DESCRIPTION OF THE TASK: Nothing but the lines from the one containing "Consultant: No, it is modelled" through the last line of the material should appear in the answer, transcribed exactly, pictures excluded.
::: SOURCE DATA
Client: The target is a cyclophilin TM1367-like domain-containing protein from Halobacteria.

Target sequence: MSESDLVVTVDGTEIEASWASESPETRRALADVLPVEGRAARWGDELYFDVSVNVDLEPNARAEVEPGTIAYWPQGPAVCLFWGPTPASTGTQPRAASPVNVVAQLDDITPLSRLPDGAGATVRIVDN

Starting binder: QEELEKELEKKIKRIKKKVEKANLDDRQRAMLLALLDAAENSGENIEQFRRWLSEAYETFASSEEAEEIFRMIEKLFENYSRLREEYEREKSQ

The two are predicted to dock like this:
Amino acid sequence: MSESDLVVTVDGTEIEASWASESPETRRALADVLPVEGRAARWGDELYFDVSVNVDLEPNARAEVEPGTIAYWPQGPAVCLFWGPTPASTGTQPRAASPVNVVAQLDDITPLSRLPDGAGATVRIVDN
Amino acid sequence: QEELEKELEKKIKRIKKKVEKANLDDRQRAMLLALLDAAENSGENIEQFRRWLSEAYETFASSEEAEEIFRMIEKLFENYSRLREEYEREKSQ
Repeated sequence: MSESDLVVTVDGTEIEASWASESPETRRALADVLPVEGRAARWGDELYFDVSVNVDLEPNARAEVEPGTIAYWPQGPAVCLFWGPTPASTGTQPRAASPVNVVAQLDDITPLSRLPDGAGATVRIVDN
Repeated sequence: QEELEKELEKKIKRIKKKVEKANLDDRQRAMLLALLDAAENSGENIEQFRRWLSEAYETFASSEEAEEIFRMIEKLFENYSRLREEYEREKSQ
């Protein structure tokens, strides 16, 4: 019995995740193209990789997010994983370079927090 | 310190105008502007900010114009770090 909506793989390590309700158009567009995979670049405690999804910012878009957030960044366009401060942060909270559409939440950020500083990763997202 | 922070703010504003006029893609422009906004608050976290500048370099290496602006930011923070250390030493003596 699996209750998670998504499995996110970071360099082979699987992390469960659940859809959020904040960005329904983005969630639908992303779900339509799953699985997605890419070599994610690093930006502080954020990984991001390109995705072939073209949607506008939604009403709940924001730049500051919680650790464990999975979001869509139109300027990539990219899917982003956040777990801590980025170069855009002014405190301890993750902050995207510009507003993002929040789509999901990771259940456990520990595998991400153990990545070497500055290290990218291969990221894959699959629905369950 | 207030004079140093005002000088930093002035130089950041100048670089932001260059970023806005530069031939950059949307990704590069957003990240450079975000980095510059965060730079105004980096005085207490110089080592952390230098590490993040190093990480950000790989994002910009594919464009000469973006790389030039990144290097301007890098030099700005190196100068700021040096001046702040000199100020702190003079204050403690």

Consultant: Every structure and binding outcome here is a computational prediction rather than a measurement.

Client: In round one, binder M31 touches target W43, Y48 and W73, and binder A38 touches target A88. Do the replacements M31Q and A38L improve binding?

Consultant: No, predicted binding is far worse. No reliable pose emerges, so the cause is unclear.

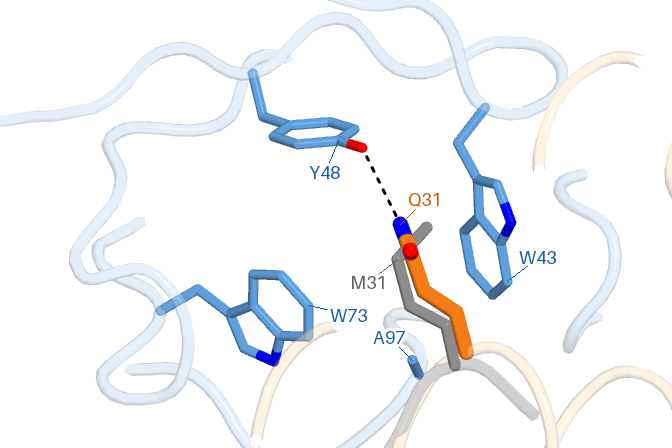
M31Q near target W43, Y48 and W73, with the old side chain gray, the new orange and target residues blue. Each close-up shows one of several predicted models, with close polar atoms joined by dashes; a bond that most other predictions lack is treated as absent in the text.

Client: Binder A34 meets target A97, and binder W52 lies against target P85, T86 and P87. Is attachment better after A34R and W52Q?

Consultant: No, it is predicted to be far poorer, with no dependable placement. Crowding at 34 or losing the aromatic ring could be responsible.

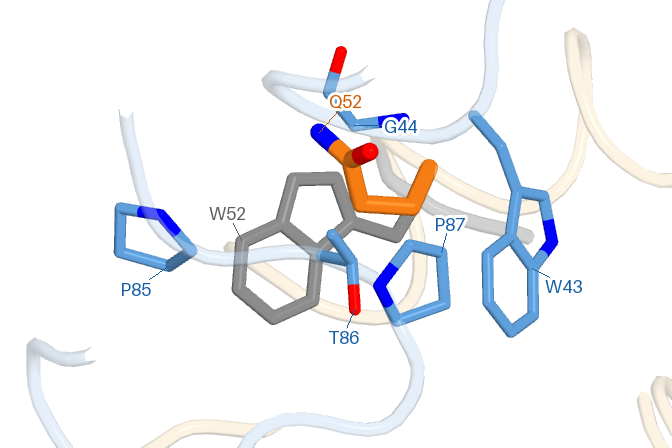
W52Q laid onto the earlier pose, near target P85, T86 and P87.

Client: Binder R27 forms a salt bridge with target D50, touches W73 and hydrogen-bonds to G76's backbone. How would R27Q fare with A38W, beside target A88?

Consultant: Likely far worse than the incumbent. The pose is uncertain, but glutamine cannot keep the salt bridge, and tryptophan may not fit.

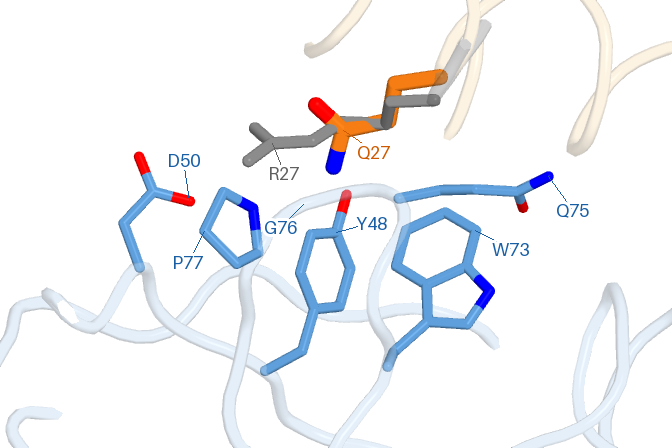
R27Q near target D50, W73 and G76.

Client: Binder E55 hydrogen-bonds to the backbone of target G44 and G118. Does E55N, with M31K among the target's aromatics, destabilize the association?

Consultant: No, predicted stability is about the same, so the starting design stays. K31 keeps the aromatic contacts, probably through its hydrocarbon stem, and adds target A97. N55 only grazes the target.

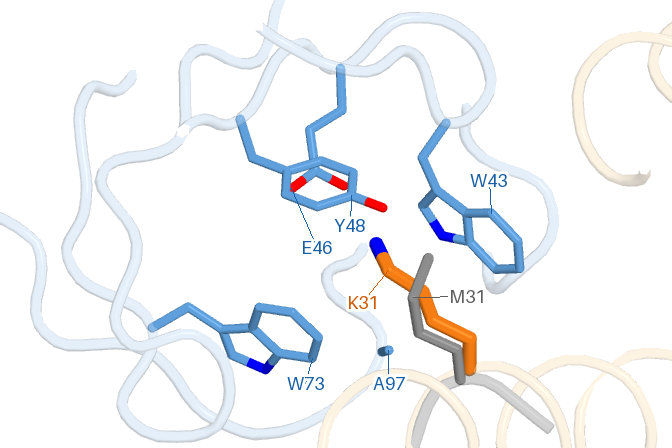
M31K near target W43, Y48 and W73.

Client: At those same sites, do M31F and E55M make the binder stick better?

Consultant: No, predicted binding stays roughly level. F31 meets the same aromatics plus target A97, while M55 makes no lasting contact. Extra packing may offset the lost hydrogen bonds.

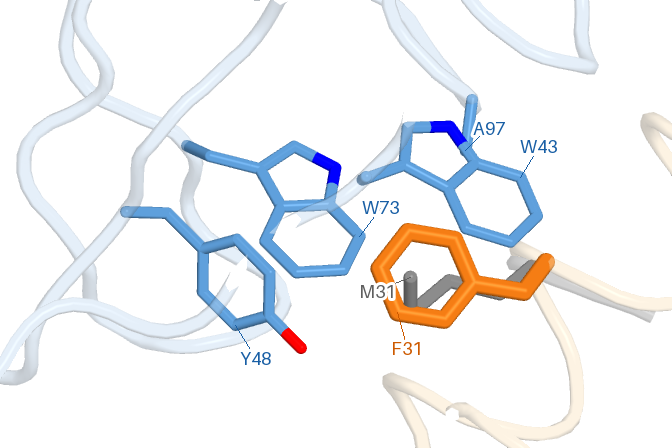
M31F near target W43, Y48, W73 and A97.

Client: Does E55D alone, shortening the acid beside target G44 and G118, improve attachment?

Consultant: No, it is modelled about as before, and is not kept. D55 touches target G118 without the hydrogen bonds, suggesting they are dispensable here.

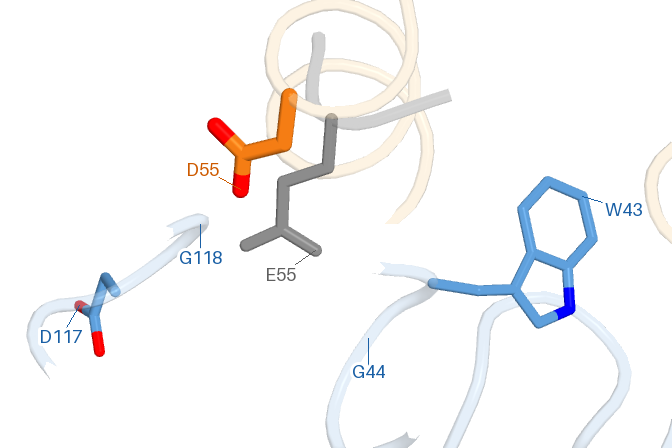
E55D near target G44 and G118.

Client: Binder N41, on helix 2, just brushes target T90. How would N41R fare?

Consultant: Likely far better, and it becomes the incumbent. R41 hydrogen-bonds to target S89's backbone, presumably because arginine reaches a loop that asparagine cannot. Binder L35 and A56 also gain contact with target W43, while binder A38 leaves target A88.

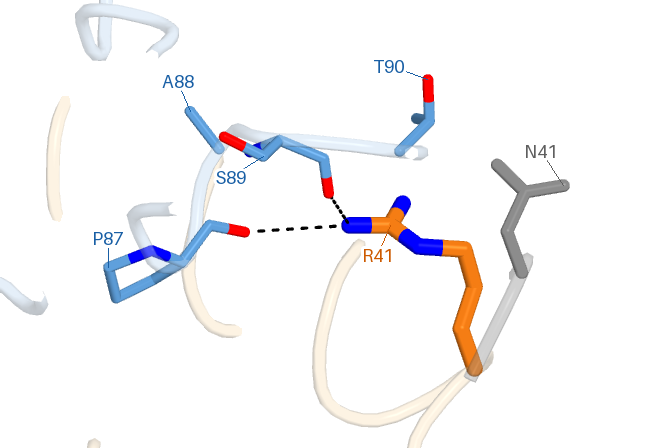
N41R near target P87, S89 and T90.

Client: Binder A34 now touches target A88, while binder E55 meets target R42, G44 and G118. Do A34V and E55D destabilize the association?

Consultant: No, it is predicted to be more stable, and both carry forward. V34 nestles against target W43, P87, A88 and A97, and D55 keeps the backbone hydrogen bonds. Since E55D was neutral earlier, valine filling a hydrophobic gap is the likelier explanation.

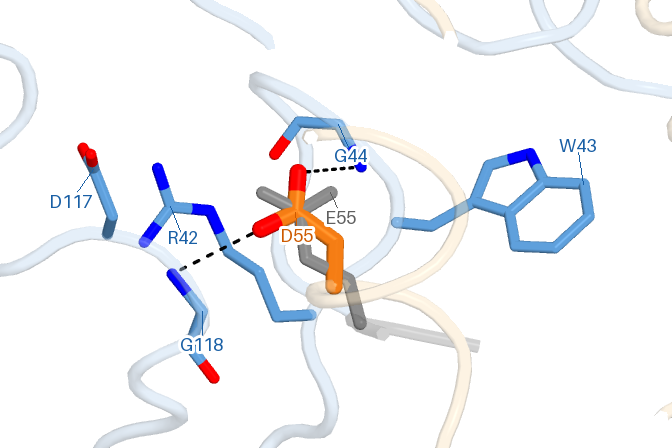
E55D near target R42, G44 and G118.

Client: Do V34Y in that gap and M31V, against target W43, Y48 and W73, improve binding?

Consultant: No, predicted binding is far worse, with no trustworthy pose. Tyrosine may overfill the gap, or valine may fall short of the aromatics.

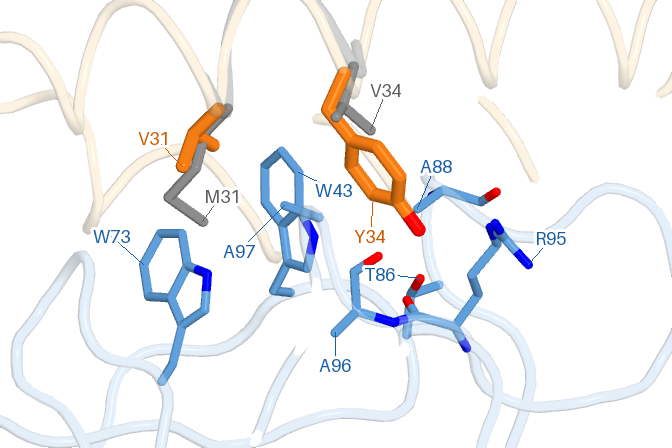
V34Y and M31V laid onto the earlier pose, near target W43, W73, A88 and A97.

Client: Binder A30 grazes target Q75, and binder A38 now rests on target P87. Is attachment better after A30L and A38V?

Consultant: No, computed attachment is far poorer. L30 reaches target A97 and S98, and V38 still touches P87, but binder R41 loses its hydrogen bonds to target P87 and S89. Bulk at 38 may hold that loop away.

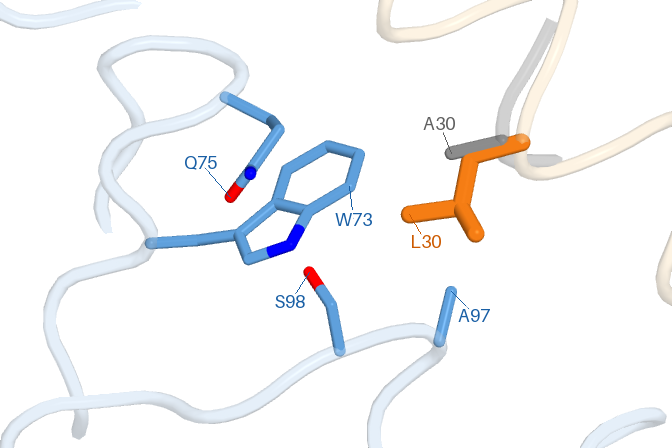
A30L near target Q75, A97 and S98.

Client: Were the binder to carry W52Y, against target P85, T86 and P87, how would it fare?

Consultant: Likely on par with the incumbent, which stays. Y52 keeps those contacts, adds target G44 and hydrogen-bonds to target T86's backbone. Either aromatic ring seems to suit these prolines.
::::::
EXERCISE RESULT:
Consultant: No, it is modelled about as before, and is not kept. D55 touches target G118 without the hydrogen bonds, suggesting they are dispensable here.

E55D near target G44 and G118.

Client: Binder N41, on helix 2, just brushes target T90. How would N41R fare?

Consultant: Likely far better, and it becomes the incumbent. R41 hydrogen-bonds to target S89's backbone, presumably because arginine reaches a loop that asparagine cannot. Binder L35 and A56 also gain contact with target W43, while binder A38 leaves target A88.

N41R near target P87, S89 and T90.

Client: Binder A34 now touches target A88, while binder E55 meets target R42, G44 and G118. Do A34V and E55D destabilize the association?

Consultant: No, it is predicted to be more stable, and both carry forward. V34 nestles against target W43, P87, A88 and A97, and D55 keeps the backbone hydrogen bonds. Since E55D was neutral earlier, valine filling a hydrophobic gap is the likelier explanation.

E55D near target R42, G44 and G118.

Client: Do V34Y in that gap and M31V, against target W43, Y48 and W73, improve binding?

Consultant: No, predicted binding is far worse, with no trustworthy pose. Tyrosine may overfill the gap, or valine may fall short of the aromatics.

V34Y and M31V laid onto the earlier pose, near target W43, W73, A88 and A97.

Client: Binder A30 grazes target Q75, and binder A38 now rests on target P87. Is attachment better after A30L and A38V?

Consultant: No, computed attachment is far poorer. L30 reaches target A97 and S98, and V38 still touches P87, but binder R41 loses its hydrogen bonds to target P87 and S89. Bulk at 38 may hold that loop away.

A30L near target Q75, A97 and S98.

Client: Were the binder to carry W52Y, against target P85, T86 and P87, how would it fare?

Consultant: Likely on par with the incumbent, which stays. Y52 keeps those contacts, adds target G44 and hydrogen-bonds to target T86's backbone. Either aromatic ring seems to suit these prolines.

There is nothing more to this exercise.